Power Joined The Obama White House In 2009. “Power, who provided Obama with foreign-policy advice when he was a senator and a Presidential candidate, joined the White House in 2009 as a champion of humanitarian intervention in an Administration dedicated to ending the conflicts it had inherited and refraining from entering into others.” [The New Yorker, 9/9/19]

Power Saw War As The Instrument For Dealing With Humanitarian Crises. “Power generalized from her Balkans experience to become an advocate of American and NATO military intervention in humanitarian crises, a position which became known as being a ‘humanitarian hawk.’ She began to see war as an instrument to achieving her liberal, even radical, values. ‘The United States must also be prepared to risk the lives of its soldiers’ to stop the threat of genocide, she wrote.
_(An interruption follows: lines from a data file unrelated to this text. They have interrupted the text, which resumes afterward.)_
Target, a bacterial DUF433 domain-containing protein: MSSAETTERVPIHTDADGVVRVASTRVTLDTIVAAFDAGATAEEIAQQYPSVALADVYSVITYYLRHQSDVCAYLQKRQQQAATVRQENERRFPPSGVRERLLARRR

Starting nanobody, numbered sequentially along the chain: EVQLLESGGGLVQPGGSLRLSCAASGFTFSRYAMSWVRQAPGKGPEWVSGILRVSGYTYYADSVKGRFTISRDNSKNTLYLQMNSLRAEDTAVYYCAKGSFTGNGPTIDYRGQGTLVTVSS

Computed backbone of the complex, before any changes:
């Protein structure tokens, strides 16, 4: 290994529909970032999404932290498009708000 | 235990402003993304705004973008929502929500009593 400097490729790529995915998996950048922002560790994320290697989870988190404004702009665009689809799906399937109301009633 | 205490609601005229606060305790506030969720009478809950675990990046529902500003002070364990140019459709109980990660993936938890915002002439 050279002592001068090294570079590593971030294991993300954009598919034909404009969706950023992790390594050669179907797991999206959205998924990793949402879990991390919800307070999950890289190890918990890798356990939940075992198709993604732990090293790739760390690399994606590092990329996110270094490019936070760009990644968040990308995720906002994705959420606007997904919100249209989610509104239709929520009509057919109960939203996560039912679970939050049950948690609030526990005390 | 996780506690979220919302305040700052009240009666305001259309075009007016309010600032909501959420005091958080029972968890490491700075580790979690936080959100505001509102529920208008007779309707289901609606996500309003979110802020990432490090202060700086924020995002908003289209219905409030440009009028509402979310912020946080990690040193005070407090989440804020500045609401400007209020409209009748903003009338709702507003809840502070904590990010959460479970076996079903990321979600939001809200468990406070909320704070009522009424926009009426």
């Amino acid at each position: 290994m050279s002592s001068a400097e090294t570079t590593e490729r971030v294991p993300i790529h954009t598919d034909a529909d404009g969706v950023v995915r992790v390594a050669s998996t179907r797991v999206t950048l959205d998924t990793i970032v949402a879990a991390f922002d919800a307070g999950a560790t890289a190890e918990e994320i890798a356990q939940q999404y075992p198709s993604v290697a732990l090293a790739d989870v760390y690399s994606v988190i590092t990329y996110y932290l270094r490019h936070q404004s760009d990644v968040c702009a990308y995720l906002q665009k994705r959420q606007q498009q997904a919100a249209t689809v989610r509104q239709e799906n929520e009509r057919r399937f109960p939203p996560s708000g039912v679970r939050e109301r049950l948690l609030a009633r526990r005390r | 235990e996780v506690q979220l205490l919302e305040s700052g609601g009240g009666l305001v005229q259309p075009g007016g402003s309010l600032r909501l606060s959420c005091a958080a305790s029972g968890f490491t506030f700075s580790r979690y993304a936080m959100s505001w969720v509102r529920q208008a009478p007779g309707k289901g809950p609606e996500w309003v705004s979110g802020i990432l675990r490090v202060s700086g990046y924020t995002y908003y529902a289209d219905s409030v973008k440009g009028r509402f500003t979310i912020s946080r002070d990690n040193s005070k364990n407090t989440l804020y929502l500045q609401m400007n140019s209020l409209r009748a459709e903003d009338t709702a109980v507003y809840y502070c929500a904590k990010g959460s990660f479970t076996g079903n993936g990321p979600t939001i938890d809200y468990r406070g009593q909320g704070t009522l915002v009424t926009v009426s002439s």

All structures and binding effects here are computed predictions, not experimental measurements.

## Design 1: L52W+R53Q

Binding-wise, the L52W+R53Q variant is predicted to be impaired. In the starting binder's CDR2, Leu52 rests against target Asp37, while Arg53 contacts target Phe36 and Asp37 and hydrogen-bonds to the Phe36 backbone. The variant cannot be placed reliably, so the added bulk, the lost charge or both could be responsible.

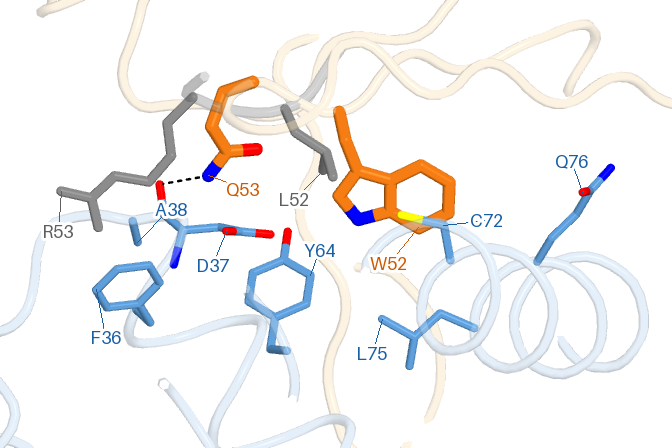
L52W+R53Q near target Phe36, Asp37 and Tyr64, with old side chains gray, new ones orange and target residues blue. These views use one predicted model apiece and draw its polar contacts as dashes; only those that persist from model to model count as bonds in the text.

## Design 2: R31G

She condemned Western ‘appeasement’ of dictators.” [The Nation, 3/30/11]

While In Obama’s White House, Power Advised The Catastrophic Libya Intervention

Power Advocated For U.S. Military Intervention In Libya, Which Had Dire Consequences. “In her book, she doesn’t agonize much over the part she played in the response to the Libyan crisis. But senior Administration officials say that Power, a forceful personality, pushed hard for a military intervention. ‘She was clear in her views,’’ Derek Chollet, another member of the National Security Council, told me. A Times story described her role, along with that of Clinton and U.N. Ambassador Susan Rice, as decisive. Power, in her memoir, calls the story ‘bizarre.’ Yet she concedes that she did recommend the course of action that Obama chose, while saying little about the catastrophic consequences that followed, apart from noting a ‘severe downturn in security.’ She also refrains from addressing several questions that linger over the intervention, the kind that preoccupied her in her first book. The most basic among them is whether, given the way the intervention turned out, war was necessary.” [The New Yorker, 9/9/19]
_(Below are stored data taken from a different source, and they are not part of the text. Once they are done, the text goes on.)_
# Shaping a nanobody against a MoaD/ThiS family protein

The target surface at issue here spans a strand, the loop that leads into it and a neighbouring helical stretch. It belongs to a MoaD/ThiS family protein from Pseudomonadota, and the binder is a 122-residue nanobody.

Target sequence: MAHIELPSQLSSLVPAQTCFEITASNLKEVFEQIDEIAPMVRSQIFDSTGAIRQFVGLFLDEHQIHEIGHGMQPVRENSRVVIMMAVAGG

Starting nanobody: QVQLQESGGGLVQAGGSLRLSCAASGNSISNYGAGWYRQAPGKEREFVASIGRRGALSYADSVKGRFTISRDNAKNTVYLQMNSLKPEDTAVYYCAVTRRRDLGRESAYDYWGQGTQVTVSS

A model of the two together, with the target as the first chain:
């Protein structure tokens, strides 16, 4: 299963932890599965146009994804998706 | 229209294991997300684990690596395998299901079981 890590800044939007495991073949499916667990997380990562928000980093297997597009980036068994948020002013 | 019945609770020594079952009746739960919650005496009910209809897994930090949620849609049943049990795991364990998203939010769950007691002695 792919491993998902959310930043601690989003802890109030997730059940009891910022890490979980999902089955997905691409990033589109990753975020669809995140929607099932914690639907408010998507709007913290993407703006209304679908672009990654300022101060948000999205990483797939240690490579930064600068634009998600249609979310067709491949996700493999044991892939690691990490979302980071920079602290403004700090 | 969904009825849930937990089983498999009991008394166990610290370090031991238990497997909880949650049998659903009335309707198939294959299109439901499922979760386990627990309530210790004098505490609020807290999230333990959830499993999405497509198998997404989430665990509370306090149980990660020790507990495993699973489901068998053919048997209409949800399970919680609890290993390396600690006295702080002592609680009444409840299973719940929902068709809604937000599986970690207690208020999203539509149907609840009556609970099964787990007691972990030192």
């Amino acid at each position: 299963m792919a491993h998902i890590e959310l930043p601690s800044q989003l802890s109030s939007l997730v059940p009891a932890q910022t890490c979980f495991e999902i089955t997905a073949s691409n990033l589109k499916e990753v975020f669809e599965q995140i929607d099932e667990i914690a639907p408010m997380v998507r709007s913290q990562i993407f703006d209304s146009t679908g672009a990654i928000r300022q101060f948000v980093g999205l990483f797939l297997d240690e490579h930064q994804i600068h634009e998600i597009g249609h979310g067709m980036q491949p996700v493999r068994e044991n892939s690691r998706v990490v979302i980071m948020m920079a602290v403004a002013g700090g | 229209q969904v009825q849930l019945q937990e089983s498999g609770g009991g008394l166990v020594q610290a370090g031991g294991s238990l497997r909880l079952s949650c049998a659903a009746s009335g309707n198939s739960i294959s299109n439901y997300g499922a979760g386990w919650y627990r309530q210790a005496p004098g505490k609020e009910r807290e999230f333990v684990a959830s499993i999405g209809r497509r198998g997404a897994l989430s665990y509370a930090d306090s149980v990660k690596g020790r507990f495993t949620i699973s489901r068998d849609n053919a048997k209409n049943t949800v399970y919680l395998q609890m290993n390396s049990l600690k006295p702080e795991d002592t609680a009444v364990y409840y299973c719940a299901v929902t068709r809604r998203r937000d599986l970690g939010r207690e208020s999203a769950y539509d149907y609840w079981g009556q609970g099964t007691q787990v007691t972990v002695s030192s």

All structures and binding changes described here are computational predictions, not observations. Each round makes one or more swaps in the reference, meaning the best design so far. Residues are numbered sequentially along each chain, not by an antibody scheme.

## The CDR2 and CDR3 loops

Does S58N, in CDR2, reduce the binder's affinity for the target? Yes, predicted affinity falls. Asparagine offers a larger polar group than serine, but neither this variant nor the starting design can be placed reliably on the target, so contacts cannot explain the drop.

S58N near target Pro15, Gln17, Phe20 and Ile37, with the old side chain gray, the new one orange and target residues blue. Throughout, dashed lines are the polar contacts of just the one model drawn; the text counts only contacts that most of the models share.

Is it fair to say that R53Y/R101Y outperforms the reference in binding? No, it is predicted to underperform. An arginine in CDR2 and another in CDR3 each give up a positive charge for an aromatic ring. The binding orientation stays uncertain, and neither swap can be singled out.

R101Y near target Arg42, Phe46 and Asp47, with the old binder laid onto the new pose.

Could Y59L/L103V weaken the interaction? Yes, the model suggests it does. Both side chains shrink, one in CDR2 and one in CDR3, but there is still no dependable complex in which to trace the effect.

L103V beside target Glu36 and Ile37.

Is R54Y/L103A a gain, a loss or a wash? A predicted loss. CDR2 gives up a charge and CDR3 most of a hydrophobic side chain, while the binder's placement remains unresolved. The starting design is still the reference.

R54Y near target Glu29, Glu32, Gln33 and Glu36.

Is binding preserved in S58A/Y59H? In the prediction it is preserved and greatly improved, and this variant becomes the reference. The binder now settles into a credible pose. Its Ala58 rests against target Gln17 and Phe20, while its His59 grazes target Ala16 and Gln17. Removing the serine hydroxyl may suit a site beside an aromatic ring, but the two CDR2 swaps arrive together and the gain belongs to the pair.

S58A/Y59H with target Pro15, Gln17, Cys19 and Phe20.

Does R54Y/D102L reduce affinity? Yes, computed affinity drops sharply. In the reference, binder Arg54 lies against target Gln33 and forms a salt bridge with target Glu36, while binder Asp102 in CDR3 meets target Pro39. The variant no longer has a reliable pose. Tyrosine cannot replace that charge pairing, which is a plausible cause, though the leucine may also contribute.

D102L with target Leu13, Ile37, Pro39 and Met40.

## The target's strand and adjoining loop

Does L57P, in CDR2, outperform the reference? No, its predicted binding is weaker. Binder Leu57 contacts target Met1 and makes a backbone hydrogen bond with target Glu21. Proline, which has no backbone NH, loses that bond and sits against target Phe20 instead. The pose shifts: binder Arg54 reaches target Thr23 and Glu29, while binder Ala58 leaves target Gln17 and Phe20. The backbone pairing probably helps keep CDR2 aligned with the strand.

  • Power “Essentially Absolves” Herself From The Intervention, Which Obama Has Characterized As The Worst Decision Of His Presidency. “Power essentially absolves herself and the Administration of what happened after the bombs: “We could hardly expect to have a crystal ball when it came to accurately predicting outcomes in places where the culture was not our own.” In a certain light, this sounds like an argument for not intervening at all. Obama has referred to America’s involvement in Libya as the worst decision of his Presidency.” [The New Yorker, 9/9/19]

Power’s Track Record As U.N. Ambassador Is Checkered 

Power Testified That “Common Security And Common Humanity” Would Be A Driving Force Of Her Leadership Style While Serving As Ambassador To The United Nations. “As the most powerful and inspiring country on this earth, we have a critical role to play in insisting that the institution meet the necessities of our time. It can do so only with American leadership. It would be an incomparable privilege to earn the support of the senate and to play a role in this essential effort, one on which our common security and common humanity depends. Thank you.” [CNN Transcripts, 6/5/13

Power Cited The International Community’s Approach To The 2014 Ebola Outbreak As A Positive Example Of Humanitarian Intervention. “But the response to the 2014 Ebola epidemic proved that the same scramble-the-jets approach America used for warfare could be–and should be–deployed for humanitarian purposes. “So few threats stay confined within any one country,” she says, that it’s simply pragmatic to work with other countries to nip crises in the bud, even if it doesn’t initially seem to be in America’s national interest.” [TIME, 9/5/19]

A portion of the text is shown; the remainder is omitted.